> Records from a dataset
════

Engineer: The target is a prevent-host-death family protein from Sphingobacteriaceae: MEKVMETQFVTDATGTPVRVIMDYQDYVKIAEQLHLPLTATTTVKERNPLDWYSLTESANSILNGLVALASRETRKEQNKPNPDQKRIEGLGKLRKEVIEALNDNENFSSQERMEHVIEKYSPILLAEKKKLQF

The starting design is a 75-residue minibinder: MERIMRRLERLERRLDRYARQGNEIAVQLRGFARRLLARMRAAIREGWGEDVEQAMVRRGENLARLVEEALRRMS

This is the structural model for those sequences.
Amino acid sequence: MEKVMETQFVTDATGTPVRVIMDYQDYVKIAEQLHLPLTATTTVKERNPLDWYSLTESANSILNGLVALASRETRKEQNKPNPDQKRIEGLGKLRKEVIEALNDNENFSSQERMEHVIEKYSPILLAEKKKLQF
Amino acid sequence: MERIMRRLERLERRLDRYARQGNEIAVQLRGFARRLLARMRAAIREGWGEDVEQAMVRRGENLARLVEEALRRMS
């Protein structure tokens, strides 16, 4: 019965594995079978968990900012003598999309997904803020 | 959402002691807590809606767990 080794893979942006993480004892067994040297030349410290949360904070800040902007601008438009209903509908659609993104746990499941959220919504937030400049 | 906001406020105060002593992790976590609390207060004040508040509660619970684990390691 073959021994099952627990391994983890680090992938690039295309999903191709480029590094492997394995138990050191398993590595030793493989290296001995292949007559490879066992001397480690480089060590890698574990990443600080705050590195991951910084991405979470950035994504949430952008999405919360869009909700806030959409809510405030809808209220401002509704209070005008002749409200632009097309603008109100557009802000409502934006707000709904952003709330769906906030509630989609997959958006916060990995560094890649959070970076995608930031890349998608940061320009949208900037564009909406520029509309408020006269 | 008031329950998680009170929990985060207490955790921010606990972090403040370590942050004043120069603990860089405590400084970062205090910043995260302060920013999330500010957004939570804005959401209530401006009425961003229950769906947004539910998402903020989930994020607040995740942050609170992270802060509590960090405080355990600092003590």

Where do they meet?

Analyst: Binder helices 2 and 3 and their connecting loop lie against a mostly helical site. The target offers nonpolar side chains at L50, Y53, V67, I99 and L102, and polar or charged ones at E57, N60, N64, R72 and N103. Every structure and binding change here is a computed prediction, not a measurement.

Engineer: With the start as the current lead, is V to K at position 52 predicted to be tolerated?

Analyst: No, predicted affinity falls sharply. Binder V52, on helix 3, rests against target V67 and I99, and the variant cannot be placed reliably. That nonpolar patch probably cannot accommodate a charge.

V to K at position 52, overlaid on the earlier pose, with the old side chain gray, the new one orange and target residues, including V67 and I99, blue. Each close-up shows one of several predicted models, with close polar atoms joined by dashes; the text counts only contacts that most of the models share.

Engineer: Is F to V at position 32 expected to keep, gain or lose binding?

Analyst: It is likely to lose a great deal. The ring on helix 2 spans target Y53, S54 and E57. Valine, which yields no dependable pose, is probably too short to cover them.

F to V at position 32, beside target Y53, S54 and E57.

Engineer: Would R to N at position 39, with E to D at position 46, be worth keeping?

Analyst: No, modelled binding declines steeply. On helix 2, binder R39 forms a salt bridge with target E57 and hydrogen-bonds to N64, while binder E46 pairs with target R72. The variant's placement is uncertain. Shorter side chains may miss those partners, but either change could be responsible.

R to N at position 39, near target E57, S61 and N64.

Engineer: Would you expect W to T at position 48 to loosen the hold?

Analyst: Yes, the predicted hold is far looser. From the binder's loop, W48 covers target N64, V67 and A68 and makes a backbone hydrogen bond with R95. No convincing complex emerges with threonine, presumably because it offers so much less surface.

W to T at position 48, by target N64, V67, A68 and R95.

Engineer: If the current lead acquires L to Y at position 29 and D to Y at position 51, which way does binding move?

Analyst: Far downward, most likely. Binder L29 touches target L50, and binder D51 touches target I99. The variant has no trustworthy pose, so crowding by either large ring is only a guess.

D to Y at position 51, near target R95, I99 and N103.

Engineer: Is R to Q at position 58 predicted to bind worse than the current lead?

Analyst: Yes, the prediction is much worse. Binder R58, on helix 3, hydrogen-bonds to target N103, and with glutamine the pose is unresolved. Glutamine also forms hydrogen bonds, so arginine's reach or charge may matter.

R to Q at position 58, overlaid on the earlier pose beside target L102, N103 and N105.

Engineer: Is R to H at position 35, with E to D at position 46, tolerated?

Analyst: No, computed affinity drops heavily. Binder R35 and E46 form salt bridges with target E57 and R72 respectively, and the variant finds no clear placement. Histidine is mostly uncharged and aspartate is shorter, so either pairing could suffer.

════

> Task to carry out
Once you have read the records above, write them all out exactly.

> Task output
Engineer: The target is a prevent-host-death family protein from Sphingobacteriaceae: MEKVMETQFVTDATGTPVRVIMDYQDYVKIAEQLHLPLTATTTVKERNPLDWYSLTESANSILNGLVALASRETRKEQNKPNPDQKRIEGLGKLRKEVIEALNDNENFSSQERMEHVIEKYSPILLAEKKKLQF

The starting design is a 75-residue minibinder: MERIMRRLERLERRLDRYARQGNEIAVQLRGFARRLLARMRAAIREGWGEDVEQAMVRRGENLARLVEEALRRMS

This is the structural model for those sequences.
Amino acid sequence: MEKVMETQFVTDATGTPVRVIMDYQDYVKIAEQLHLPLTATTTVKERNPLDWYSLTESANSILNGLVALASRETRKEQNKPNPDQKRIEGLGKLRKEVIEALNDNENFSSQERMEHVIEKYSPILLAEKKKLQF
Amino acid sequence: MERIMRRLERLERRLDRYARQGNEIAVQLRGFARRLLARMRAAIREGWGEDVEQAMVRRGENLARLVEEALRRMS
């Protein structure tokens, strides 16, 4: 019965594995079978968990900012003598999309997904803020 | 959402002691807590809606767990 080794893979942006993480004892067994040297030349410290949360904070800040902007601008438009209903509908659609993104746990499941959220919504937030400049 | 906001406020105060002593992790976590609390207060004040508040509660619970684990390691 073959021994099952627990391994983890680090992938690039295309999903191709480029590094492997394995138990050191398993590595030793493989290296001995292949007559490879066992001397480690480089060590890698574990990443600080705050590195991951910084991405979470950035994504949430952008999405919360869009909700806030959409809510405030809808209220401002509704209070005008002749409200632009097309603008109100557009802000409502934006707000709904952003709330769906906030509630989609997959958006916060990995560094890649959070970076995608930031890349998608940061320009949208900037564009909406520029509309408020006269 | 008031329950998680009170929990985060207490955790921010606990972090403040370590942050004043120069603990860089405590400084970062205090910043995260302060920013999330500010957004939570804005959401209530401006009425961003229950769906947004539910998402903020989930994020607040995740942050609170992270802060509590960090405080355990600092003590």

Where do they meet?

Analyst: Binder helices 2 and 3 and their connecting loop lie against a mostly helical site. The target offers nonpolar side chains at L50, Y53, V67, I99 and L102, and polar or charged ones at E57, N60, N64, R72 and N103. Every structure and binding change here is a computed prediction, not a measurement.

Engineer: With the start as the current lead, is V to K at position 52 predicted to be tolerated?

Analyst: No, predicted affinity falls sharply. Binder V52, on helix 3, rests against target V67 and I99, and the variant cannot be placed reliably. That nonpolar patch probably cannot accommodate a charge.

V to K at position 52, overlaid on the earlier pose, with the old side chain gray, the new one orange and target residues, including V67 and I99, blue. Each close-up shows one of several predicted models, with close polar atoms joined by dashes; the text counts only contacts that most of the models share.

Engineer: Is F to V at position 32 expected to keep, gain or lose binding?

Analyst: It is likely to lose a great deal. The ring on helix 2 spans target Y53, S54 and E57. Valine, which yields no dependable pose, is probably too short to cover them.

F to V at position 32, beside target Y53, S54 and E57.

Engineer: Would R to N at position 39, with E to D at position 46, be worth keeping?

Analyst: No, modelled binding declines steeply. On helix 2, binder R39 forms a salt bridge with target E57 and hydrogen-bonds to N64, while binder E46 pairs with target R72. The variant's placement is uncertain. Shorter side chains may miss those partners, but either change could be responsible.

R to N at position 39, near target E57, S61 and N64.

Engineer: Would you expect W to T at position 48 to loosen the hold?

Analyst: Yes, the predicted hold is far looser. From the binder's loop, W48 covers target N64, V67 and A68 and makes a backbone hydrogen bond with R95. No convincing complex emerges with threonine, presumably because it offers so much less surface.

W to T at position 48, by target N64, V67, A68 and R95.

Engineer: If the current lead acquires L to Y at position 29 and D to Y at position 51, which way does binding move?

Analyst: Far downward, most likely. Binder L29 touches target L50, and binder D51 touches target I99. The variant has no trustworthy pose, so crowding by either large ring is only a guess.

D to Y at position 51, near target R95, I99 and N103.

Engineer: Is R to Q at position 58 predicted to bind worse than the current lead?

Analyst: Yes, the prediction is much worse. Binder R58, on helix 3, hydrogen-bonds to target N103, and with glutamine the pose is unresolved. Glutamine also forms hydrogen bonds, so arginine's reach or charge may matter.

R to Q at position 58, overlaid on the earlier pose beside target L102, N103 and N105.

Engineer: Is R to H at position 35, with E to D at position 46, tolerated?

Analyst: No, computed affinity drops heavily. Binder R35 and E46 form salt bridges with target E57 and R72 respectively, and the variant finds no clear placement. Histidine is mostly uncharged and aspartate is shorter, so either pairing could suffer.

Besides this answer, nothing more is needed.